Subjects are free to waive their Miranda rights (and the majority of individuals do), although the history of how this waiver may be portrayed has altered significantly. Originally, it was on the burden of the prosecution to show that the waiver had been made. Later, it was the responsibility of the subject to affirmatively assert their rights by “clear” and “unambiguous” language or actions. Failure to do so is a presumption that waiver had occurred. The following case illustrates the difference between the federal standard and some narrower limitations state constitutions may create.

Commonwealth v. Clarke

960 N.E.2d 306 (Mass. 2012).


Whether Clarke made an unambiguous invocation of his rights.


Federal Rule: A suspect must unambiguously invoke the right to counsel or the right to silence. If the suspect invokes their rights, officers could resume questioning if (1) honored the original request, (2) resumes after a long break, and (3) the scope of the questioning is about a different crime. See Mosley

Massachusetts Rule: Has broader protections for subjects. If the waiver is ambiguous, the police must ask a clarifying question to determine the subject’s intent to waive their rights.

If the subject invokes their rights, the request must be “scrupulously honored.”


This was an unambiguous assertion of rights, affirmed.

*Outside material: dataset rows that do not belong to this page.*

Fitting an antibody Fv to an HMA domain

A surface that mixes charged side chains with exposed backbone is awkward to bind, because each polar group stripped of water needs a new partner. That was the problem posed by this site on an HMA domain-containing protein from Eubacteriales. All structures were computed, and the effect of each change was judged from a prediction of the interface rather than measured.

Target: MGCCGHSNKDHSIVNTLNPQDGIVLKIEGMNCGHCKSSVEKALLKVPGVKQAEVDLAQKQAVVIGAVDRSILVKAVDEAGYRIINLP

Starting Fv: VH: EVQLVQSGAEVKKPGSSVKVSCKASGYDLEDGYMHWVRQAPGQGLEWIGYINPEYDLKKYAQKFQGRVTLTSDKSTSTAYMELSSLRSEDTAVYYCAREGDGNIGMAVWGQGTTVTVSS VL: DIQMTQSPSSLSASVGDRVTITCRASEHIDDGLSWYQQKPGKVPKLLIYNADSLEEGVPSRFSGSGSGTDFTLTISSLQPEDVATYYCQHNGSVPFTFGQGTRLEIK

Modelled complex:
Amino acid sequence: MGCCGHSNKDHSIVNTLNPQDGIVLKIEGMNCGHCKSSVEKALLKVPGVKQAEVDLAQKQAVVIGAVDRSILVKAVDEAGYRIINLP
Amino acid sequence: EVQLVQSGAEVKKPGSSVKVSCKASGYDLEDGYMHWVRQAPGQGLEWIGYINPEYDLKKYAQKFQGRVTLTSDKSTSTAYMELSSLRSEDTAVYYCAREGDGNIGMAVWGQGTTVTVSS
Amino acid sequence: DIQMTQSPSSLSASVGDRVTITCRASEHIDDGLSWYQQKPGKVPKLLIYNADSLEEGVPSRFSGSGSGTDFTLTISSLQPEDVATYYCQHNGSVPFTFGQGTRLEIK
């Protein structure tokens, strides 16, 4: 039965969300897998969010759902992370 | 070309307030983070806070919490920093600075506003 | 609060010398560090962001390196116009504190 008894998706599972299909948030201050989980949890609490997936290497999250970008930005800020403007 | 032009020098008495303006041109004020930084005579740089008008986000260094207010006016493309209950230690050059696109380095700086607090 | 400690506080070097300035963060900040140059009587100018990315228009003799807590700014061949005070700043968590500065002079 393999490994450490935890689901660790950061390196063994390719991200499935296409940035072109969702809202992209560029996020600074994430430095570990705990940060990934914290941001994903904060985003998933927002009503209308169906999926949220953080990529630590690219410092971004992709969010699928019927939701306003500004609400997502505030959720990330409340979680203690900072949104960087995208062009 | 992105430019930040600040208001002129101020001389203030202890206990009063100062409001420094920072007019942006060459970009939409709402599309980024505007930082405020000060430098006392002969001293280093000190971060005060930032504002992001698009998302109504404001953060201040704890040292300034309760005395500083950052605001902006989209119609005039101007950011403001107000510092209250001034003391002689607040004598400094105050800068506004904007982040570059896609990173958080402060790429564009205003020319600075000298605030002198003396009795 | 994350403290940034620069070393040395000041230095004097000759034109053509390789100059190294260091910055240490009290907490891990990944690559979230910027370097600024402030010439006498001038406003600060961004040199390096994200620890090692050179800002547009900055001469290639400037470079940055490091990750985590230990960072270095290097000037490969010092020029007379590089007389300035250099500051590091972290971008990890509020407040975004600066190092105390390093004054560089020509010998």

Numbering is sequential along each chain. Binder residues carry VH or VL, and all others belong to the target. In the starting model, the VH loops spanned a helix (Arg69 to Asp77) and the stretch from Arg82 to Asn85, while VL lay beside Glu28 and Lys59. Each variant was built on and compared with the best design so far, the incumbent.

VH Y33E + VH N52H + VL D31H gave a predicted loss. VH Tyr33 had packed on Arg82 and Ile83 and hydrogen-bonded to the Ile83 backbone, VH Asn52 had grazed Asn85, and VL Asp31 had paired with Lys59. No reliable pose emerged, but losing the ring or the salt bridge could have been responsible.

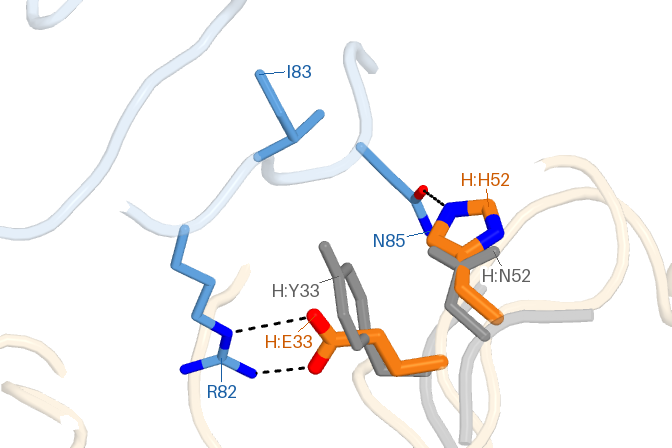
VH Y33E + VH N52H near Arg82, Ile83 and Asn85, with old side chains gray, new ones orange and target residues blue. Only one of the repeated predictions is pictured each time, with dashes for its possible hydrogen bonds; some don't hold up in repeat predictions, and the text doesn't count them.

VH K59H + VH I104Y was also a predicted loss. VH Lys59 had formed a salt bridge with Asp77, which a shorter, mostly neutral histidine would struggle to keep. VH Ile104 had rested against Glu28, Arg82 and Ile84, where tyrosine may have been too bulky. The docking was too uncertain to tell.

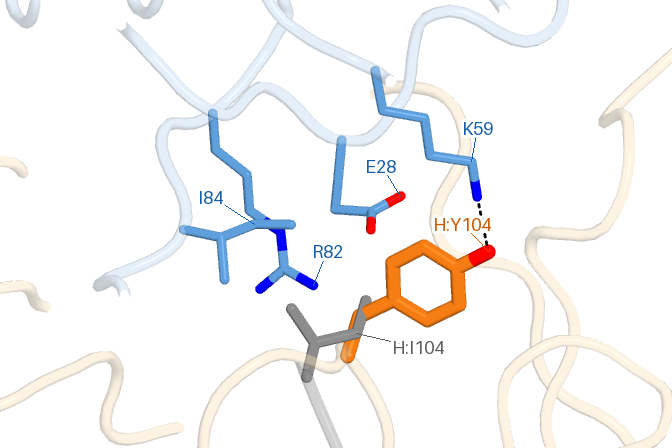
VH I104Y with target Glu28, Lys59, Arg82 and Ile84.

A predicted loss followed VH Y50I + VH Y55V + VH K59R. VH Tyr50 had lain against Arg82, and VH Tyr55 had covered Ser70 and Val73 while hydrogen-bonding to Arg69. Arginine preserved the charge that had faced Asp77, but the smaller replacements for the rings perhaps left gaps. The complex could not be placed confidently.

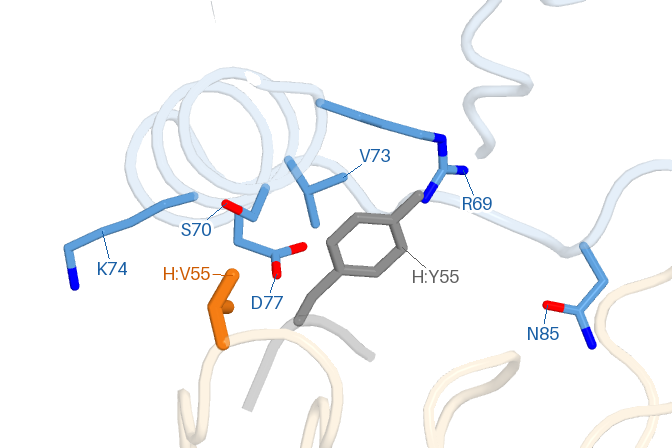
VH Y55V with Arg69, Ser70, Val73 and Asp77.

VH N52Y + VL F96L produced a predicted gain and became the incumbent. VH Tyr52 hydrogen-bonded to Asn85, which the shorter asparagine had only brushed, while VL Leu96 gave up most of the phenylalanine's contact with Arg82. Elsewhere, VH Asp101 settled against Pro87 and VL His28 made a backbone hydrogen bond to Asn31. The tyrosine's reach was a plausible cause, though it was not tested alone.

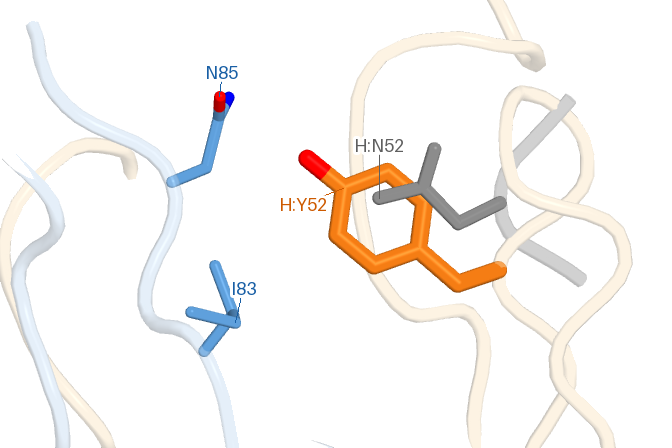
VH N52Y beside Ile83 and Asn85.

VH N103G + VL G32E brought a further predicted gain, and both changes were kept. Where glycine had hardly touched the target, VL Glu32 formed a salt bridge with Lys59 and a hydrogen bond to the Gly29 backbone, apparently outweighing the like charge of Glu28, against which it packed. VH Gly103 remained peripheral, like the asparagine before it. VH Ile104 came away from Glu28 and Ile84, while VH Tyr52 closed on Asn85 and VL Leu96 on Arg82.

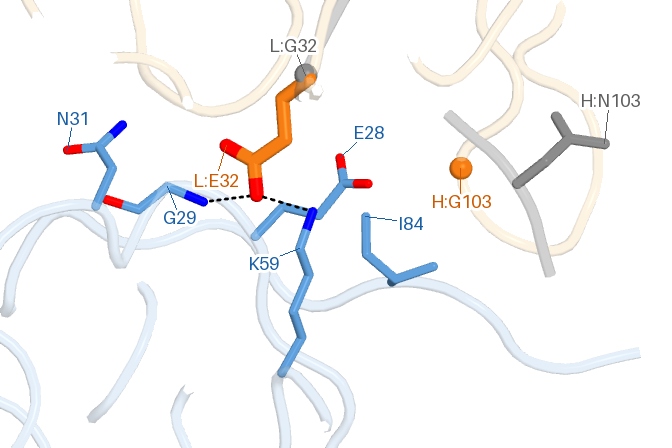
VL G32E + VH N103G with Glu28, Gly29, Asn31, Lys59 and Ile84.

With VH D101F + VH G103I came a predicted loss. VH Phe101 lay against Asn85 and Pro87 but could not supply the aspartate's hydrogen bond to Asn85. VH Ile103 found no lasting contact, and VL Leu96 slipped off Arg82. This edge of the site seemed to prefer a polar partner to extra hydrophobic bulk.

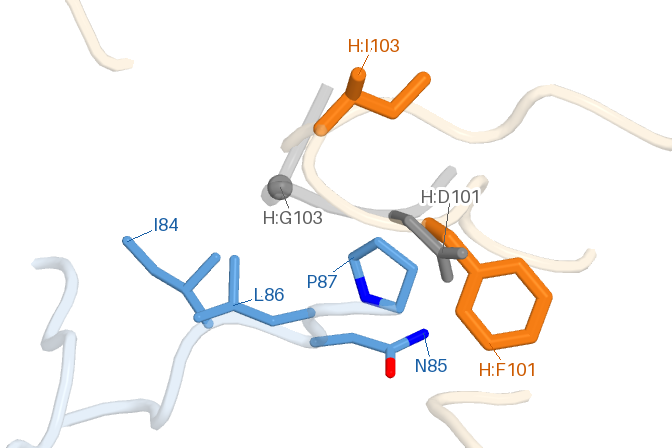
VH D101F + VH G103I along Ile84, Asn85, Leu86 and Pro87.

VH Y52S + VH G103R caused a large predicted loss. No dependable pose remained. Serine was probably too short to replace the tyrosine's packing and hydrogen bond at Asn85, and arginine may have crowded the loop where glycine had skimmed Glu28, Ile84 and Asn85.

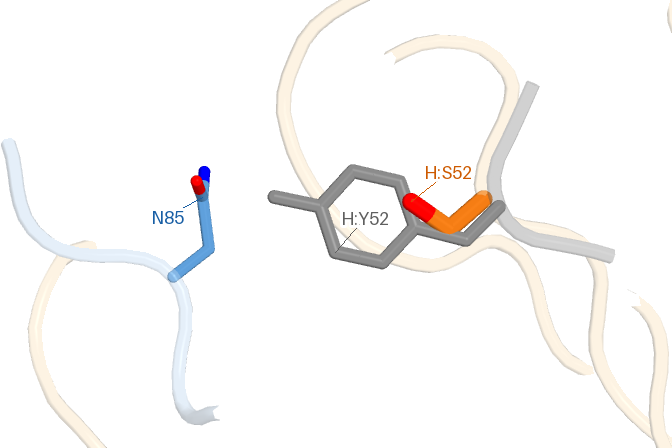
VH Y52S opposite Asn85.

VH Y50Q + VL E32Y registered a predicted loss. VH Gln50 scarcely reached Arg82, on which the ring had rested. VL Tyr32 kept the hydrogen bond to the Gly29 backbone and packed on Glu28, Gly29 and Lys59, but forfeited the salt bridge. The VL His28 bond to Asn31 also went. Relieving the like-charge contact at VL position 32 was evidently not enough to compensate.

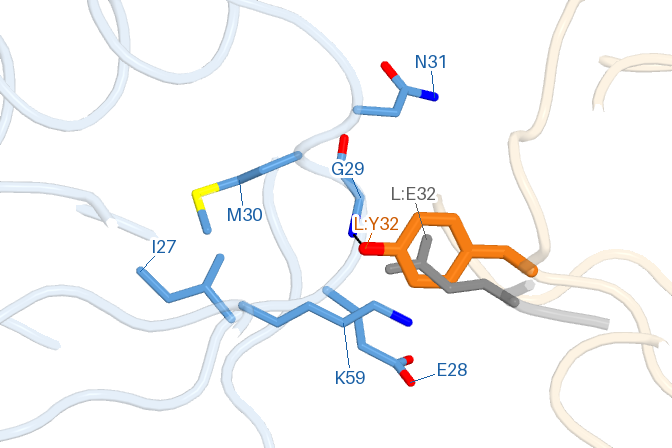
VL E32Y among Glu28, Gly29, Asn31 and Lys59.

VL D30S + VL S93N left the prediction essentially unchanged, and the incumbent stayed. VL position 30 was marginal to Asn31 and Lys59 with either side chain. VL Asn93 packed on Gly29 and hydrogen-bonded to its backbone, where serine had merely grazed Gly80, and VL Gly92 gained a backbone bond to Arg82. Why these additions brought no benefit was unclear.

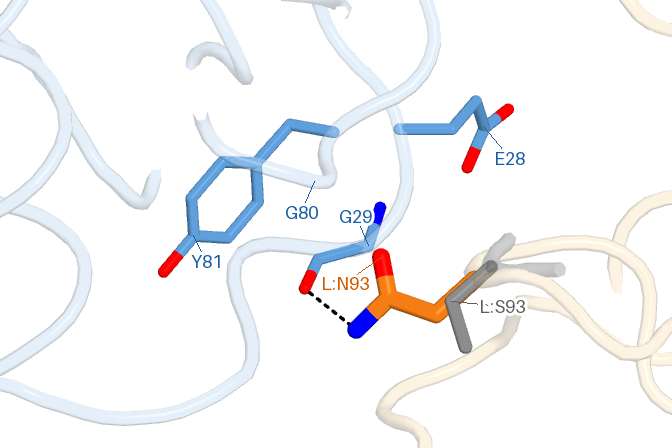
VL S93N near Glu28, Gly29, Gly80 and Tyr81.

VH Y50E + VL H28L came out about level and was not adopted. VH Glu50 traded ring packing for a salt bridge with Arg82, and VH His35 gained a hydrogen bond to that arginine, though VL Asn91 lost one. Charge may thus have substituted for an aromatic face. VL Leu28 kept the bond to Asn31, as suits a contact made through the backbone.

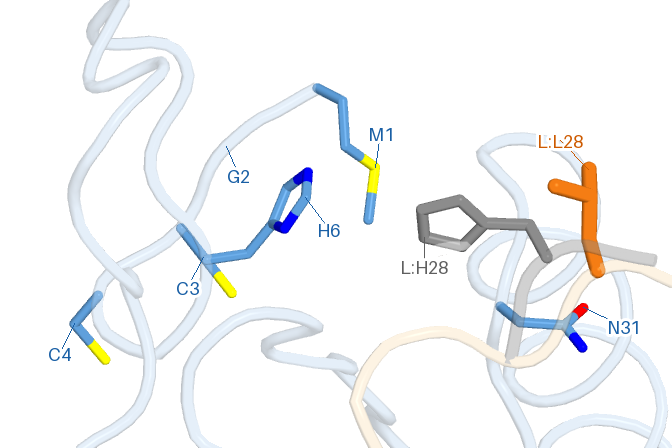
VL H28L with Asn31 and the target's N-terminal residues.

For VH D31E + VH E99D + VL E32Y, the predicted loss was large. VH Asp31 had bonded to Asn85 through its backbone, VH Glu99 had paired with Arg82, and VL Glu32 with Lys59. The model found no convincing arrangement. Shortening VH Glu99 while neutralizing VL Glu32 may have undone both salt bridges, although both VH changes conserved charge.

Clarke was detained for indecent assault and battery that occurred on a sub stay station. During the interrogation, Clarke was informed of his rights and he asked what would happen if he elected not to speak. One officer answered “nothing,” and asked,” So you don’t want to speak?” To this the subject shook his head in a negative manner. Hoping to clarify some points, another officer explained that the defendant would still be charged and could still be detained. Confused, the subject agreed to talk and confessed during the discussions.

At trial, the evidence was suppressed because the subject had shook his head.


Originally, Miranda said “If the defendant indicates in any manner, at any time prior or during questioning, that he wishes to remain silent, questioning must cease.” This test changed with Thompkins (silence) and Davis (counsel). In Thompkins, the defendant had remained silent for nearly three hours before saying one incriminating word. However, this was not an unambiguous assertion of rights.

In this case and application of the federal rule, there was an unambiguous assertion of rights. “Do you want to speak?” *Shakes head.* The next question is, did they honor that request? No, they continued questioning right after about the same crime.

As the state rule is more protective of defendants, it is clearly a violation of the state constitution too.

State v. Ortega

798 N.W.2d 59 (Minn. 2011).

As the subject is charged with murder, he asks, “[A]m I supposed to have a lawyer here?” He then received clarification before signing a form waiving his rights before questioning.

The question here is whether this is an invocation of rights or a request for clarifying information. Under the federal rule, this is not an assertion (ambiguous, could have been interpreted either way). The Minnesota court requires the clarifying question approach (see Clarke) and the clarification occurs here.

Examples of ambiguous assertions:

  • Do I need an attorney?
  • Maybe I should talk to a lawyer.

State v. Reed

627 A.2d 630 (N.J. 1993).

Reed had discovered a coworker’s body. Varga, Reed’s girlfriend, called the police about the discovery. Varga called an attorney to represent Reed. However, Reed was never informed that Varga had retained a lawyer. After waiving his rights and subsequent interviews, Reed confessed to murdering the coworker.

Under the federal rule, there is no need to inform Reed that an attorney had been retained by a third party because the information does not affect the subject’s personal waiver of rights. See Moran v. Burbine, 475 U.S. 412 (1986). The story is different if the subject has a lawyer previously retained because the subject would not knowingly waive their rights. Most states (not Iowa though) have rejected the Moran approach.

In New Jersey, the court rejected Moran and said the police must inform the subject about an attorney arrival.

State v. Cleary

641 A.2d 102 (Vt. 1994).

Cleary broke into the home and then fled. Later he was pulled over and arrested. Clearly had his rights read to him and waived those rights before confessing to a crime. Later, a psychiatrist determined that Clearly had the mental age of a 10–12 year old, and would have difficulty understanding the language of the Miranda warning. However, Clearly also ran a logging business, including the ability to handle transactions for that business.

Test: Does the subject understand the warning, considering their intelligence and education. This is a subjective test for the specific defendant. Fare v. Michael C., U.S. (1979). Here, this is a valid waiver of the Miranda rights.

Also consider the following, where the statements were all admitted despite the capacity to do so. Colorado v. Connelly, 479 U.S. 157 (1986) (psychosis); Fare v. Michael C., 442 U.S. 707 (1979); People v. Jimenez, 863 P.2d 981 (Colo. 1993) (language); State v. Keith, 628 A.2d 1247 (Vt. 1993) (intoxication).


The content contained in this article may contain inaccuracies and is not intended to reflect the opinions, views, beliefs, or practices of any academic professor or publication. Instead, this content is a reflection on the author’s understanding of the law and legal practices.